Octopus Paul has used his alleged psychic powers for the last time. Octopus Paul will be retiring from the oracle business, say officials at his aquarium in Germany.
Paul picked Spain to win in the final on Sunday, wrapping up his career as an animal oracle.
Paul the Octopus is done predicting World Cup games. And not just because the World Cup is over, but because the "psychic" cephalopod is retiring.
Whether or not he'll pull a Brett Farve and be back for the 2014 World Cup remains to be seen.
Spain might be sad to see Paul step down, especially after he picked them to win their first ever World Cup trophy on Sunday, keeping with the octopus' perfect record for the tournament.
IN PICTURES: Paul the Octopus predicts World Cup outcomes
The Dutch however, are pointing fingers. Some are blaming the referee, criticizing the British ref for being too quick to call fouls on the Netherlands. And others are blaming Paul the Octopus himself.
While Paul is no stranger to death threats, it seems that some nations still have a bone to pick with the invertebrate (who himself has no bones).
An Argentine TV presenter, Roberto Pettinato, apparently harboring a severe grudge against Paul, proceeded to kill one of Paul's eight-limbed relatives on the air and put it in a blender.
And that's just the beginning of the continuing international octopus controversy.
In retirement Paul will "step back from the official oracle business. He won't give any more oracle predictions - either in football, nor in politics, lifestyle or economy," Tanja Munzing, spokeswoman for Sea Life in Oberhause, Germany, said. "Paul will get back to his former job, namely making children laugh."
But children where, you ask?
There's the rub.

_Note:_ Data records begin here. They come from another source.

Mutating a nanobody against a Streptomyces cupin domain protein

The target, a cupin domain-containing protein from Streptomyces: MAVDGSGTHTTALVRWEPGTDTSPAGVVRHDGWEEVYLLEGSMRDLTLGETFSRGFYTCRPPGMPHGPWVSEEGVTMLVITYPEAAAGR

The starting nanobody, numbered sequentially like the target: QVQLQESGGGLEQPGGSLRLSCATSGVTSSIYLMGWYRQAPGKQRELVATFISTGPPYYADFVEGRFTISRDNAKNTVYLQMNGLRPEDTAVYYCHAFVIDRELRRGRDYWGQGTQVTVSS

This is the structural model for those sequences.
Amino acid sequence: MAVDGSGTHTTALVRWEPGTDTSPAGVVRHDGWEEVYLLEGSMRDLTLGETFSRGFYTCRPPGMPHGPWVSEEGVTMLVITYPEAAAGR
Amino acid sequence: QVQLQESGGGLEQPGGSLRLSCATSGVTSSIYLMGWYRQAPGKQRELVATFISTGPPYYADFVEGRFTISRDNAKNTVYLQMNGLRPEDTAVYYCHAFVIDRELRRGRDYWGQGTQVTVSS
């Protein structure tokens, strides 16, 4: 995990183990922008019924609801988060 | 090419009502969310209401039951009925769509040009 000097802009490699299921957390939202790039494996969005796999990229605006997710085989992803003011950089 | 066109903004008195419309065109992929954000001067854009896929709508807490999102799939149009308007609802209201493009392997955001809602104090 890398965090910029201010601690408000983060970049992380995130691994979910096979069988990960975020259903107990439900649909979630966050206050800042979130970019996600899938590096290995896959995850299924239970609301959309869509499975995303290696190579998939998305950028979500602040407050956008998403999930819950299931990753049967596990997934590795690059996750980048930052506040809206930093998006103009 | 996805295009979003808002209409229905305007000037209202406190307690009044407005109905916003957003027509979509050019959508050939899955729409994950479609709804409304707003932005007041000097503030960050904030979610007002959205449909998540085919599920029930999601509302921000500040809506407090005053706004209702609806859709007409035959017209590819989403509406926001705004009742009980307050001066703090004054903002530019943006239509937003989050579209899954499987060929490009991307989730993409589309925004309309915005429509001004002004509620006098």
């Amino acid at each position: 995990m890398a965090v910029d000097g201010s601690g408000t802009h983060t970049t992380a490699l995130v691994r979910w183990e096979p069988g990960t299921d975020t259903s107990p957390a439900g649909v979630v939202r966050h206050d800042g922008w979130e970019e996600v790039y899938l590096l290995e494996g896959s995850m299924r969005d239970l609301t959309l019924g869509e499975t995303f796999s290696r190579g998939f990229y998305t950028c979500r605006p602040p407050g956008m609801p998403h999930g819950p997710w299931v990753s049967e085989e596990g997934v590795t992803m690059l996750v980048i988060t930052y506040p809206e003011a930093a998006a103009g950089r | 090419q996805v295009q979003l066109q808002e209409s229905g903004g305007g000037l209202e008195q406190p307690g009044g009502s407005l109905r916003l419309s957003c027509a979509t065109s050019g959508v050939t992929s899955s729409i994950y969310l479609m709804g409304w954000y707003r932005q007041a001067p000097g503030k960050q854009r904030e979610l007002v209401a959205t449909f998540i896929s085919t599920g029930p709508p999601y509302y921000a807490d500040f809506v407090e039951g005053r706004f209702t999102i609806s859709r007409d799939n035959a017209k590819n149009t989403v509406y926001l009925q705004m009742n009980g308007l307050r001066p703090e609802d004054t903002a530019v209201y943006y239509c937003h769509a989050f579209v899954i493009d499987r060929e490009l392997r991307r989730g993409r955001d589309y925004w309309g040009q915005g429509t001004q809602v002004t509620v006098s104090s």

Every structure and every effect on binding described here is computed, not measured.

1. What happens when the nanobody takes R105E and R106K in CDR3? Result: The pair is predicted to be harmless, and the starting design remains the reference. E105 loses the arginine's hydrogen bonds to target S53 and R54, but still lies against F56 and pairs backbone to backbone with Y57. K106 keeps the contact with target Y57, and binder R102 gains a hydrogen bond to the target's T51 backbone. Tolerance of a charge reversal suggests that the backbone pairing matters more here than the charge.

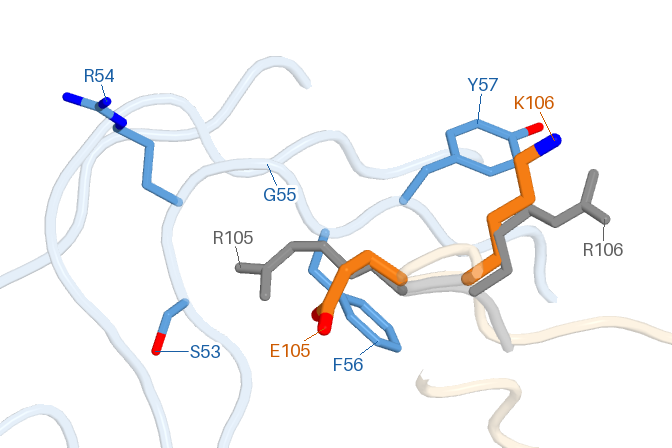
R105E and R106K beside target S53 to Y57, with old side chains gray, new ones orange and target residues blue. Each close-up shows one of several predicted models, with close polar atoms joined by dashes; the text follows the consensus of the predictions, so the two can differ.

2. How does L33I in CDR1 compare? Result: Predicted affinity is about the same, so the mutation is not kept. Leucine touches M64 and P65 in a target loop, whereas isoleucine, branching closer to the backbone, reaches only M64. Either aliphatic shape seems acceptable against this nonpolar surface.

Several nations are now "claiming" Paul the Octopus, saying that he should live in their country. England says it owns Paul, stating he was born in Weymouth prior to his trade to Sea Life Aquarium. Italy has claimed that Paul the Octopus was caught in Italian waters and that Italy is his "rightful homeland." France has claimed that Paul was found near Elba, Napoleon's home in exile, and is therefore truly a French octopus.
And Spanish Prime Minister Jose Zapatero has even offered Paul political asylum in the wake of Spain's World Cup victory and the many death threats Paul has received. "I am concerned for the octopus ... I am thinking of sending him a protective team," Zapatero told Radio Cadena Ser.
What is Paul up to while all this international hullabaloo takes place? Likely feasting on more mussels and considering his next career move. The animal oracle was given a golden cup, similar to the World Cup trophy, filled with mussels on Monday to honor his prognosticating success.
The LA Times reported that a businessman has offered nearly $38,000 to rent Paul as a mascot for a food festival in northwestern Spain. Paul also has a Facebook page and millions of fans and followers all over the world.
Though the World Cup is over, this cephalopod's celebrity doesn't seem to be fading fast.
The real question is now, whose interview is worth more? Paul the Octopus, who according to NESN, will announce his decision on a live ESPN television event, or Lindsay Lohan when she gets out of jail?